[Data entries]
▼▼▼

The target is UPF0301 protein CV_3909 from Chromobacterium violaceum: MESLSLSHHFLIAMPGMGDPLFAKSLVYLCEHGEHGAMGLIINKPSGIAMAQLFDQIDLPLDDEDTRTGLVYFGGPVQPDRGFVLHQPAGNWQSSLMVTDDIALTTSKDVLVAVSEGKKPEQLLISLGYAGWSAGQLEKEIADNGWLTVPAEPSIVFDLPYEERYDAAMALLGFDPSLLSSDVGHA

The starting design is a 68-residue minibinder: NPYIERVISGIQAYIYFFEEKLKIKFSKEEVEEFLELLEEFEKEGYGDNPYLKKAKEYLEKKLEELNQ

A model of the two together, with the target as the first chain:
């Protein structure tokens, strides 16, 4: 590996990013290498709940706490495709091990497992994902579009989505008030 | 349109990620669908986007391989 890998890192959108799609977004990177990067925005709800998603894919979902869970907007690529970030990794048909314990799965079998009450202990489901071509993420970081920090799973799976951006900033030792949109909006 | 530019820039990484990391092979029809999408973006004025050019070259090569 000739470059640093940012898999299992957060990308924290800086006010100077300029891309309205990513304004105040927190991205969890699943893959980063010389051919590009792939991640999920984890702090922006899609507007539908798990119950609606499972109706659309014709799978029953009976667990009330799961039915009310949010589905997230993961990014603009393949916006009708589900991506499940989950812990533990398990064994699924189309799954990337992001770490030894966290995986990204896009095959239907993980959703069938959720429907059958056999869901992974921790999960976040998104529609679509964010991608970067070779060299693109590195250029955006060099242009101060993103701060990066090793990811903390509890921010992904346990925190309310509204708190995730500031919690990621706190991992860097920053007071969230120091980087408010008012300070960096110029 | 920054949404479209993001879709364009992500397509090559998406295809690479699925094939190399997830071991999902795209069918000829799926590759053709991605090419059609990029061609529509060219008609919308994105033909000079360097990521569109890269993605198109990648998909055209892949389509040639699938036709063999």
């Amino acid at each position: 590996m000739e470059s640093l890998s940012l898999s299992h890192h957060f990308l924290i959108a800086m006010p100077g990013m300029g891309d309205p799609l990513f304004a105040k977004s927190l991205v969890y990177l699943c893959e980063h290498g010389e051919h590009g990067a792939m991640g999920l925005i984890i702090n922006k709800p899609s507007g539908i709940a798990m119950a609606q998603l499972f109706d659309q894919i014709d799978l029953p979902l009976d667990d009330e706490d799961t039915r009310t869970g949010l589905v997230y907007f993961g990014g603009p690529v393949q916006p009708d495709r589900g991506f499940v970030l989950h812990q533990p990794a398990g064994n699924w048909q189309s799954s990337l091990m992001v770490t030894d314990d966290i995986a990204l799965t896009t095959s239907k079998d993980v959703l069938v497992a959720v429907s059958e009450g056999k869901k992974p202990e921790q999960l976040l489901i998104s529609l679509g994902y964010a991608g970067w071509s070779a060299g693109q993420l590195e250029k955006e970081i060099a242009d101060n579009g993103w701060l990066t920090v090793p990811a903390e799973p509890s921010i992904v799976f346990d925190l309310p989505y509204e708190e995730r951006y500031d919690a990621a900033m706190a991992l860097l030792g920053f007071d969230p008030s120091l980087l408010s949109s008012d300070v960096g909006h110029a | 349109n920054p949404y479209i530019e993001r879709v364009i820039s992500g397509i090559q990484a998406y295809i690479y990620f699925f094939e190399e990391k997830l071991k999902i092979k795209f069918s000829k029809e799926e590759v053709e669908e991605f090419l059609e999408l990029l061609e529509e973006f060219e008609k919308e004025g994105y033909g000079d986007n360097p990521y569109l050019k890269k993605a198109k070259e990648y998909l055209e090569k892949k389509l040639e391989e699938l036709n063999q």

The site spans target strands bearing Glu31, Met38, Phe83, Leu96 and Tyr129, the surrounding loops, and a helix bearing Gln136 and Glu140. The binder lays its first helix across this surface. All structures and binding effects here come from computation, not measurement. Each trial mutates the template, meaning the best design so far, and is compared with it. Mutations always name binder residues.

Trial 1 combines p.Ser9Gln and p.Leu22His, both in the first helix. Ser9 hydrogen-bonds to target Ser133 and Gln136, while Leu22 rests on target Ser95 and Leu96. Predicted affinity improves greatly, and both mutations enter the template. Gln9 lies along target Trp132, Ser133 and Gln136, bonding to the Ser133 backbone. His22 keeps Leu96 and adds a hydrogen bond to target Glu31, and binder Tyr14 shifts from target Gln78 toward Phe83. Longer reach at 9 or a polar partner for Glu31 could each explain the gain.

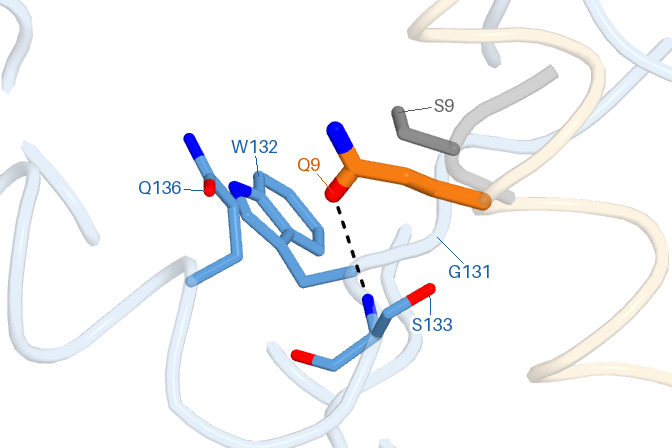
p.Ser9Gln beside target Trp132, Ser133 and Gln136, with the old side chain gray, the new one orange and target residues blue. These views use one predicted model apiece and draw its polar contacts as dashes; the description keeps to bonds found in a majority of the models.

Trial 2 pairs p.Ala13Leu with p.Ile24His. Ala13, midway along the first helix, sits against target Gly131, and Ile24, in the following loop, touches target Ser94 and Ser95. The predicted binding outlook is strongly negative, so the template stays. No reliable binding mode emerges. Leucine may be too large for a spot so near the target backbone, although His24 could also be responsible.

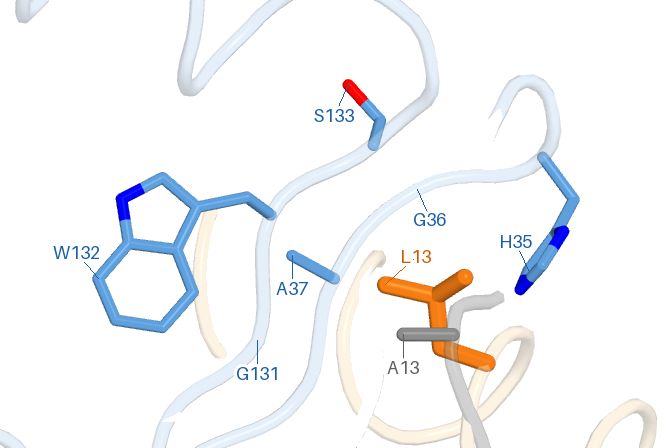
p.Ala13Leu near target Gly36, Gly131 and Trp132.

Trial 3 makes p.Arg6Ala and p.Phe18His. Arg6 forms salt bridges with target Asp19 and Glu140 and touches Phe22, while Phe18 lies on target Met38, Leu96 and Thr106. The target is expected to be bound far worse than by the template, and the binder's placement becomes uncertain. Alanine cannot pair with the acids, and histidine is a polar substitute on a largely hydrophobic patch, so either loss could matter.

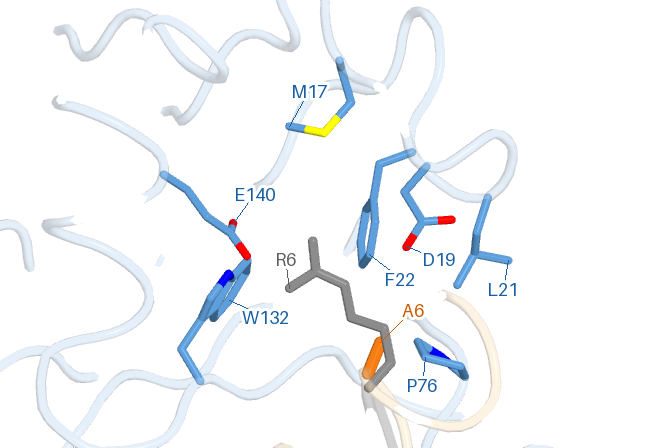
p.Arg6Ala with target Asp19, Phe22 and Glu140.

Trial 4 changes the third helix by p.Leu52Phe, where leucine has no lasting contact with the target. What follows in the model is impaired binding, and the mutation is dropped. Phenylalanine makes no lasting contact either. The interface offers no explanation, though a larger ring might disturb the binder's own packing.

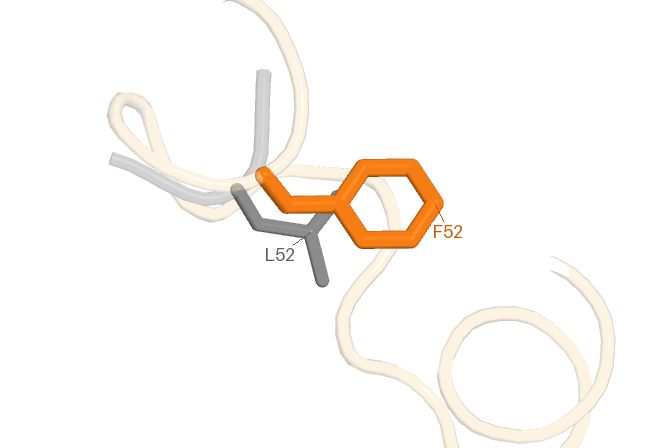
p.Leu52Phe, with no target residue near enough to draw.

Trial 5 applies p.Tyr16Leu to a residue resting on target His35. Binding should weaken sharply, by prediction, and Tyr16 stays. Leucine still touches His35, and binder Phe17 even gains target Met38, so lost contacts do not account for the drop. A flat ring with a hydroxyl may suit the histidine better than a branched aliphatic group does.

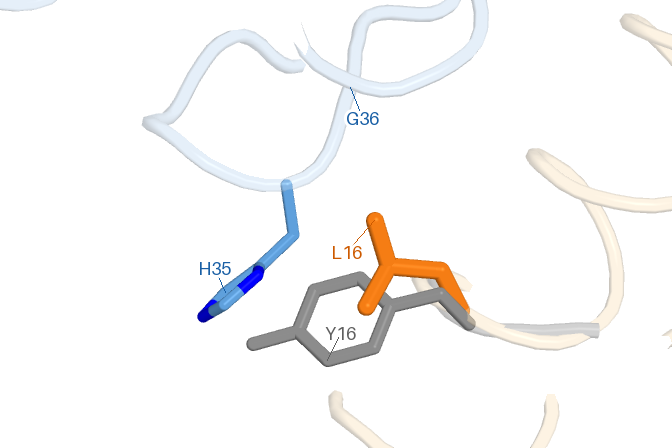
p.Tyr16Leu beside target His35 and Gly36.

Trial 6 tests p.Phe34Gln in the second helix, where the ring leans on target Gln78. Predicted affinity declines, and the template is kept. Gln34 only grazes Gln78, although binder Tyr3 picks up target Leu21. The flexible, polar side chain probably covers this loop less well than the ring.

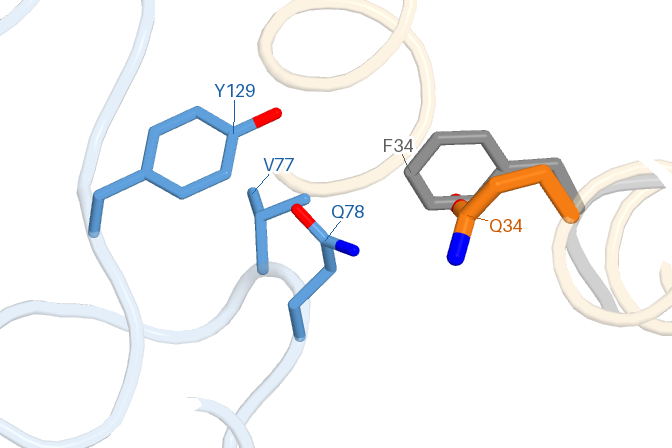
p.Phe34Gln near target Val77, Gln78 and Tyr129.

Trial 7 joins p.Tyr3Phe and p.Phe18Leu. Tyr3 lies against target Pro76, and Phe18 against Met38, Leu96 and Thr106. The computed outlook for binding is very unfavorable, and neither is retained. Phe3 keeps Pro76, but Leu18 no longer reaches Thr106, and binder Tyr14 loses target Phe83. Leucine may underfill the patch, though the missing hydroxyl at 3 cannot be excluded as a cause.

▲▲▲

▸ **Task description**
Word-for-word output of every record is needed, with images omitted.

▸ **Solution**
The target is UPF0301 protein CV_3909 from Chromobacterium violaceum: MESLSLSHHFLIAMPGMGDPLFAKSLVYLCEHGEHGAMGLIINKPSGIAMAQLFDQIDLPLDDEDTRTGLVYFGGPVQPDRGFVLHQPAGNWQSSLMVTDDIALTTSKDVLVAVSEGKKPEQLLISLGYAGWSAGQLEKEIADNGWLTVPAEPSIVFDLPYEERYDAAMALLGFDPSLLSSDVGHA

The starting design is a 68-residue minibinder: NPYIERVISGIQAYIYFFEEKLKIKFSKEEVEEFLELLEEFEKEGYGDNPYLKKAKEYLEKKLEELNQ

A model of the two together, with the target as the first chain:
């Protein structure tokens, strides 16, 4: 590996990013290498709940706490495709091990497992994902579009989505008030 | 349109990620669908986007391989 890998890192959108799609977004990177990067925005709800998603894919979902869970907007690529970030990794048909314990799965079998009450202990489901071509993420970081920090799973799976951006900033030792949109909006 | 530019820039990484990391092979029809999408973006004025050019070259090569 000739470059640093940012898999299992957060990308924290800086006010100077300029891309309205990513304004105040927190991205969890699943893959980063010389051919590009792939991640999920984890702090922006899609507007539908798990119950609606499972109706659309014709799978029953009976667990009330799961039915009310949010589905997230993961990014603009393949916006009708589900991506499940989950812990533990398990064994699924189309799954990337992001770490030894966290995986990204896009095959239907993980959703069938959720429907059958056999869901992974921790999960976040998104529609679509964010991608970067070779060299693109590195250029955006060099242009101060993103701060990066090793990811903390509890921010992904346990925190309310509204708190995730500031919690990621706190991992860097920053007071969230120091980087408010008012300070960096110029 | 920054949404479209993001879709364009992500397509090559998406295809690479699925094939190399997830071991999902795209069918000829799926590759053709991605090419059609990029061609529509060219008609919308994105033909000079360097990521569109890269993605198109990648998909055209892949389509040639699938036709063999």
């Amino acid at each position: 590996m000739e470059s640093l890998s940012l898999s299992h890192h957060f990308l924290i959108a800086m006010p100077g990013m300029g891309d309205p799609l990513f304004a105040k977004s927190l991205v969890y990177l699943c893959e980063h290498g010389e051919h590009g990067a792939m991640g999920l925005i984890i702090n922006k709800p899609s507007g539908i709940a798990m119950a609606q998603l499972f109706d659309q894919i014709d799978l029953p979902l009976d667990d009330e706490d799961t039915r009310t869970g949010l589905v997230y907007f993961g990014g603009p690529v393949q916006p009708d495709r589900g991506f499940v970030l989950h812990q533990p990794a398990g064994n699924w048909q189309s799954s990337l091990m992001v770490t030894d314990d966290i995986a990204l799965t896009t095959s239907k079998d993980v959703l069938v497992a959720v429907s059958e009450g056999k869901k992974p202990e921790q999960l976040l489901i998104s529609l679509g994902y964010a991608g970067w071509s070779a060299g693109q993420l590195e250029k955006e970081i060099a242009d101060n579009g993103w701060l990066t920090v090793p990811a903390e799973p509890s921010i992904v799976f346990d925190l309310p989505y509204e708190e995730r951006y500031d919690a990621a900033m706190a991992l860097l030792g920053f007071d969230p008030s120091l980087l408010s949109s008012d300070v960096g909006h110029a | 349109n920054p949404y479209i530019e993001r879709v364009i820039s992500g397509i090559q990484a998406y295809i690479y990620f699925f094939e190399e990391k997830l071991k999902i092979k795209f069918s000829k029809e799926e590759v053709e669908e991605f090419l059609e999408l990029l061609e529509e973006f060219e008609k919308e004025g994105y033909g000079d986007n360097p990521y569109l050019k890269k993605a198109k070259e990648y998909l055209e090569k892949k389509l040639e391989e699938l036709n063999q």

The site spans target strands bearing Glu31, Met38, Phe83, Leu96 and Tyr129, the surrounding loops, and a helix bearing Gln136 and Glu140. The binder lays its first helix across this surface. All structures and binding effects here come from computation, not measurement. Each trial mutates the template, meaning the best design so far, and is compared with it. Mutations always name binder residues.

Trial 1 combines p.Ser9Gln and p.Leu22His, both in the first helix. Ser9 hydrogen-bonds to target Ser133 and Gln136, while Leu22 rests on target Ser95 and Leu96. Predicted affinity improves greatly, and both mutations enter the template. Gln9 lies along target Trp132, Ser133 and Gln136, bonding to the Ser133 backbone. His22 keeps Leu96 and adds a hydrogen bond to target Glu31, and binder Tyr14 shifts from target Gln78 toward Phe83. Longer reach at 9 or a polar partner for Glu31 could each explain the gain.

p.Ser9Gln beside target Trp132, Ser133 and Gln136, with the old side chain gray, the new one orange and target residues blue. These views use one predicted model apiece and draw its polar contacts as dashes; the description keeps to bonds found in a majority of the models.

Trial 2 pairs p.Ala13Leu with p.Ile24His. Ala13, midway along the first helix, sits against target Gly131, and Ile24, in the following loop, touches target Ser94 and Ser95. The predicted binding outlook is strongly negative, so the template stays. No reliable binding mode emerges. Leucine may be too large for a spot so near the target backbone, although His24 could also be responsible.

p.Ala13Leu near target Gly36, Gly131 and Trp132.

Trial 3 makes p.Arg6Ala and p.Phe18His. Arg6 forms salt bridges with target Asp19 and Glu140 and touches Phe22, while Phe18 lies on target Met38, Leu96 and Thr106. The target is expected to be bound far worse than by the template, and the binder's placement becomes uncertain. Alanine cannot pair with the acids, and histidine is a polar substitute on a largely hydrophobic patch, so either loss could matter.

p.Arg6Ala with target Asp19, Phe22 and Glu140.

Trial 4 changes the third helix by p.Leu52Phe, where leucine has no lasting contact with the target. What follows in the model is impaired binding, and the mutation is dropped. Phenylalanine makes no lasting contact either. The interface offers no explanation, though a larger ring might disturb the binder's own packing.

p.Leu52Phe, with no target residue near enough to draw.

Trial 5 applies p.Tyr16Leu to a residue resting on target His35. Binding should weaken sharply, by prediction, and Tyr16 stays. Leucine still touches His35, and binder Phe17 even gains target Met38, so lost contacts do not account for the drop. A flat ring with a hydroxyl may suit the histidine better than a branched aliphatic group does.

p.Tyr16Leu beside target His35 and Gly36.

Trial 6 tests p.Phe34Gln in the second helix, where the ring leans on target Gln78. Predicted affinity declines, and the template is kept. Gln34 only grazes Gln78, although binder Tyr3 picks up target Leu21. The flexible, polar side chain probably covers this loop less well than the ring.

p.Phe34Gln near target Val77, Gln78 and Tyr129.

Trial 7 joins p.Tyr3Phe and p.Phe18Leu. Tyr3 lies against target Pro76, and Phe18 against Met38, Leu96 and Thr106. The computed outlook for binding is very unfavorable, and neither is retained. Phe3 keeps Pro76, but Leu18 no longer reaches Thr106, and binder Tyr14 loses target Phe83. Leucine may underfill the patch, though the missing hydroxyl at 3 cannot be excluded as a cause.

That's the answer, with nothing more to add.